Oscar recommended using a resonator instead of the crystal because it is easier to use and solder than the crystals, but I found another piece of advice in the documentation from a former student.
From Andrew Mao's documentation:
In order to use Full-speed (12 Mbit/s) USB, the microcontroller needs to be able to generate a precize 48 MHz clock with a deviation of no more than 0.25%. Since resonators have 0.5% tolerance, This means only quartz crystals can be used, and moreover they need to evenly divide into this frequency in order for a phase-locked loop to generate this clock. For the ATMega16U2, this will require a 8MHz or 16MHz crystal - no substitutes.
But using a crystal induces having more components and thus harder to assemble. According to Oscar, at our level, in the Fab ecosystem, we don't especially need that precision. A resonator is totally fine for what I need.

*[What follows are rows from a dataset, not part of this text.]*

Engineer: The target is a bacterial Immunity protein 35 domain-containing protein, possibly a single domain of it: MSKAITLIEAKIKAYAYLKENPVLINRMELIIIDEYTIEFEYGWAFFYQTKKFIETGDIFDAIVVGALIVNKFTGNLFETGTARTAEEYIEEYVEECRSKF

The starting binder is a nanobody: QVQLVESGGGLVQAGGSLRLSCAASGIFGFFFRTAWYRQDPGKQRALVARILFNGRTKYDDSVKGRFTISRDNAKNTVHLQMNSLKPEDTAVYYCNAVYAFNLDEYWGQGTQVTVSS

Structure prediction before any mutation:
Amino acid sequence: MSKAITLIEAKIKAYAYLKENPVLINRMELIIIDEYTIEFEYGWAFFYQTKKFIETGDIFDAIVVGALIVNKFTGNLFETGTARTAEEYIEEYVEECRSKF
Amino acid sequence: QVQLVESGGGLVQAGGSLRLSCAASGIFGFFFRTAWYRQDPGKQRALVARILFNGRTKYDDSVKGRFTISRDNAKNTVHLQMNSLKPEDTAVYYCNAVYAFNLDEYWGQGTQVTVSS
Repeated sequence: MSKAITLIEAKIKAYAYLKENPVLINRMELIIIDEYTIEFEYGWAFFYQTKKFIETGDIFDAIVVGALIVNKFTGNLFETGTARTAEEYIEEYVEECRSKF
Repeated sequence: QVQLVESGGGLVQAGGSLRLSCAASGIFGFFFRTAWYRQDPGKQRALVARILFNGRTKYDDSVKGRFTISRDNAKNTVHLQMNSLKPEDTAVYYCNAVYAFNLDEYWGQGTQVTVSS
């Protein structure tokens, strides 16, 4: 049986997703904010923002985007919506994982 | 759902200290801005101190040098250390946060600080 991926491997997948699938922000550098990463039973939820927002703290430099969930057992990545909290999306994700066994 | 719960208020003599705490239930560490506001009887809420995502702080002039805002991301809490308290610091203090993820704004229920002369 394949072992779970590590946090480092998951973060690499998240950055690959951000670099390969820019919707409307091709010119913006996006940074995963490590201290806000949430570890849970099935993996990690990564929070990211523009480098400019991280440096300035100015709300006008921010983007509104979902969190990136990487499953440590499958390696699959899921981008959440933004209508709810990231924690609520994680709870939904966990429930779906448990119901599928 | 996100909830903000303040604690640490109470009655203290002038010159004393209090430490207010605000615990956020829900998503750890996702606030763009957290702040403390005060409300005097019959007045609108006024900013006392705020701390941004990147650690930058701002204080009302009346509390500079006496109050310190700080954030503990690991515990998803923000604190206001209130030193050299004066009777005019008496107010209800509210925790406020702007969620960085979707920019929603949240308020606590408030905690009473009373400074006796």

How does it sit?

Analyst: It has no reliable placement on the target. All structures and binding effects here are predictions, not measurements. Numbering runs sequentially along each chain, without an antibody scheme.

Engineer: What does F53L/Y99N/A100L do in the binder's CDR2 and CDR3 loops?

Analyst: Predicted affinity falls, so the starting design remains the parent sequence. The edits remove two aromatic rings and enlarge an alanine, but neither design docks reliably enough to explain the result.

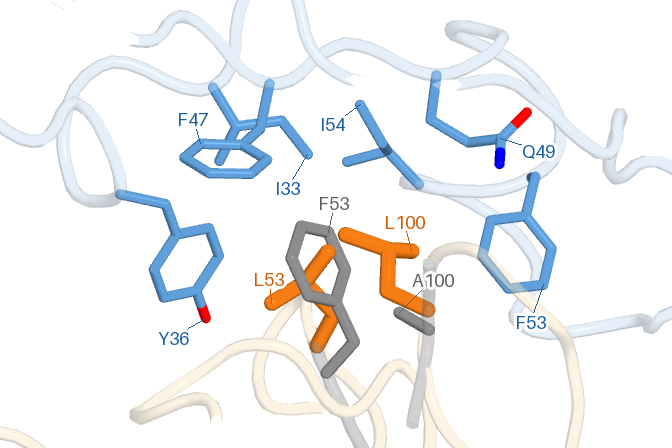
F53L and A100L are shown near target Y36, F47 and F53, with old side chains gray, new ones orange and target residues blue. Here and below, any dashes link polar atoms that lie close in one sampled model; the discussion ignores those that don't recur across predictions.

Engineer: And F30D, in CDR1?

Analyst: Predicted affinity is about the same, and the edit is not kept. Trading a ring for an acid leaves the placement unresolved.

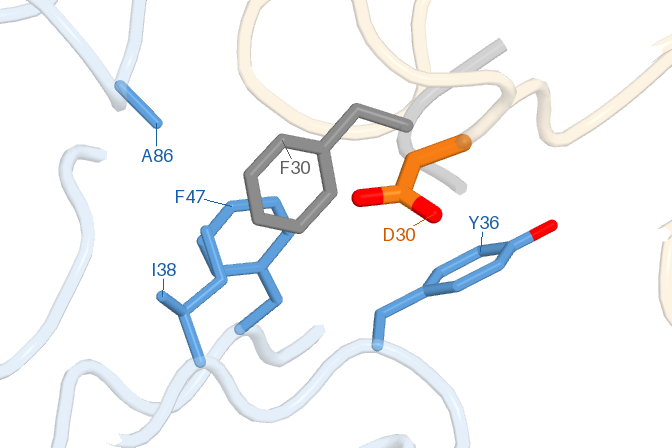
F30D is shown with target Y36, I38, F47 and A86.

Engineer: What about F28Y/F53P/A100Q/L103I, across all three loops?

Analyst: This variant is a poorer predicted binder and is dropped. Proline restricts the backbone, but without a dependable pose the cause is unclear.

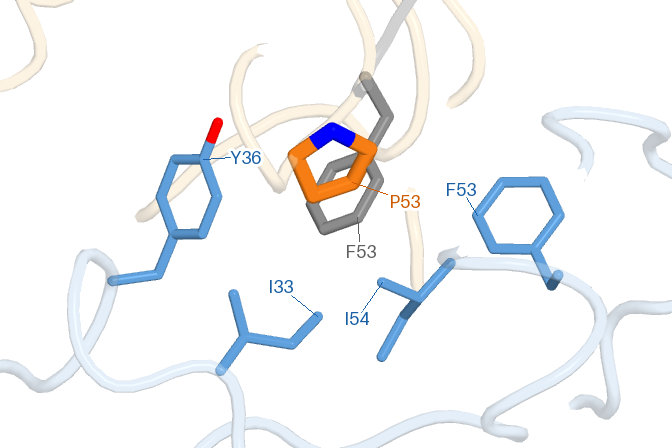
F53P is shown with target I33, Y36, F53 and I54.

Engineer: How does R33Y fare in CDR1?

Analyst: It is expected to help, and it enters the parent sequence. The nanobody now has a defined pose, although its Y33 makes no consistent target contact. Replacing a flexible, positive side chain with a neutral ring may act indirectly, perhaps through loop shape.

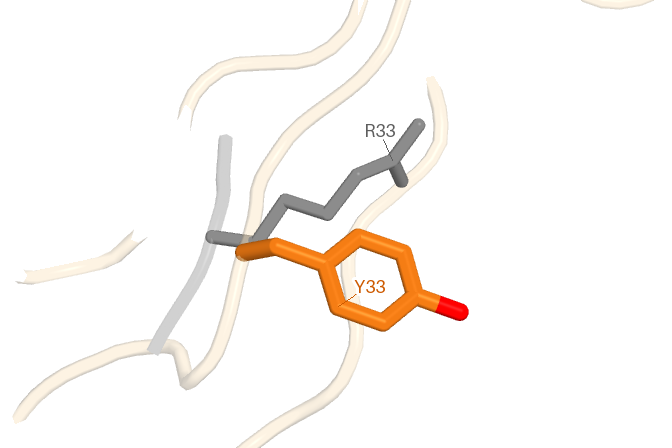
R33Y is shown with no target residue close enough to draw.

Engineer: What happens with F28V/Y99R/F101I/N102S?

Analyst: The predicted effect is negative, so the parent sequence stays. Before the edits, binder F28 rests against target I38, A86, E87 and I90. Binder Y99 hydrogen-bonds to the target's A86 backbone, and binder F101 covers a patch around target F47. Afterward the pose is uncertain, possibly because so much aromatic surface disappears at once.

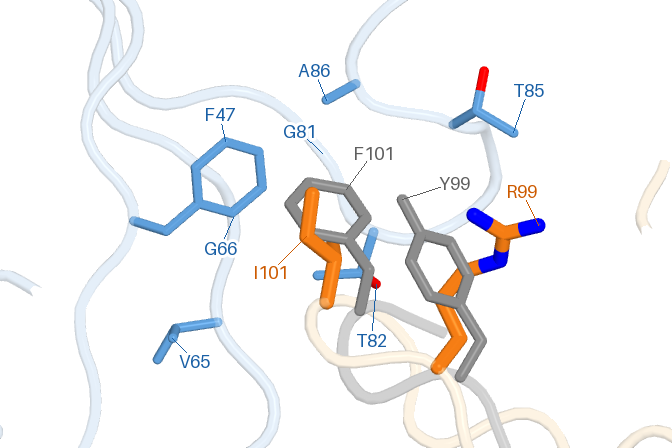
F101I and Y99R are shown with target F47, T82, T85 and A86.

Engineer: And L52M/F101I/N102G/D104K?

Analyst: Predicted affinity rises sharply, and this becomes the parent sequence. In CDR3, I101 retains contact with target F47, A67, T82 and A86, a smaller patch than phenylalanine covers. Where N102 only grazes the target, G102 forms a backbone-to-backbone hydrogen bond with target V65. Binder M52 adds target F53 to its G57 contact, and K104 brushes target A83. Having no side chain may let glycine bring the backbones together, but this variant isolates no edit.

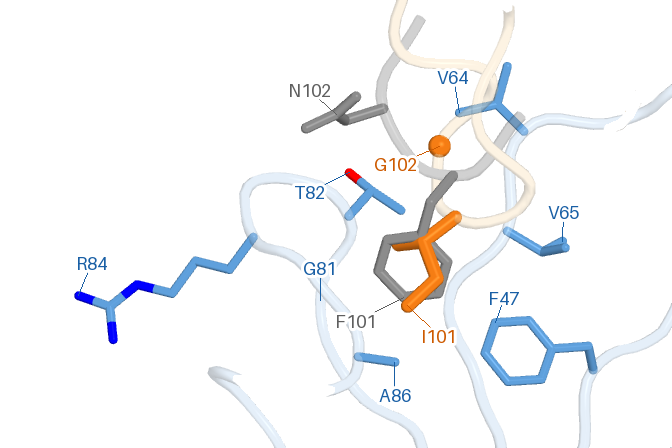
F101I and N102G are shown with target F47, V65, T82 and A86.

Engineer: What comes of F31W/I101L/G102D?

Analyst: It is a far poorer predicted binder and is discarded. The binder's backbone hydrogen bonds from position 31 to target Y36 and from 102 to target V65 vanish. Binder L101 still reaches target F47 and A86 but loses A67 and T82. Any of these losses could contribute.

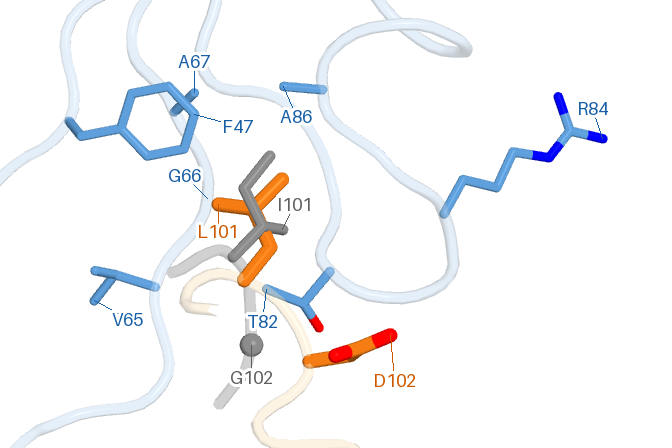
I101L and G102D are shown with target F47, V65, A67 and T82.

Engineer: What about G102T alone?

- Check the correct clearance before tracing the routes
- Apply a common ground at the end of the design
- Global deletation > tracks, as soon as I'm blocked
- Clean tracks to be sure there are no undesired portions of track
Oscar's project to export SVG to PNG from Kicad using the Inkscape API. No holes for now, so I'm using Via's. I've to document that. The outer zone of the traces file must be filled in black and then inverted when imported into fabmodules.org. - link to gitlab project - Command line SVG -> PNG - What Oscar has been changed, for Python3 compatibility
- I have changed some components when I was doing my shopping list because not all of them were available at the lab. Here is the updated list and what I had planned to use:
- Mini USB is much easier to solder than the micro usb, that why I used it. The only thing with that USB version is that is a bit more complicated to find the right cable.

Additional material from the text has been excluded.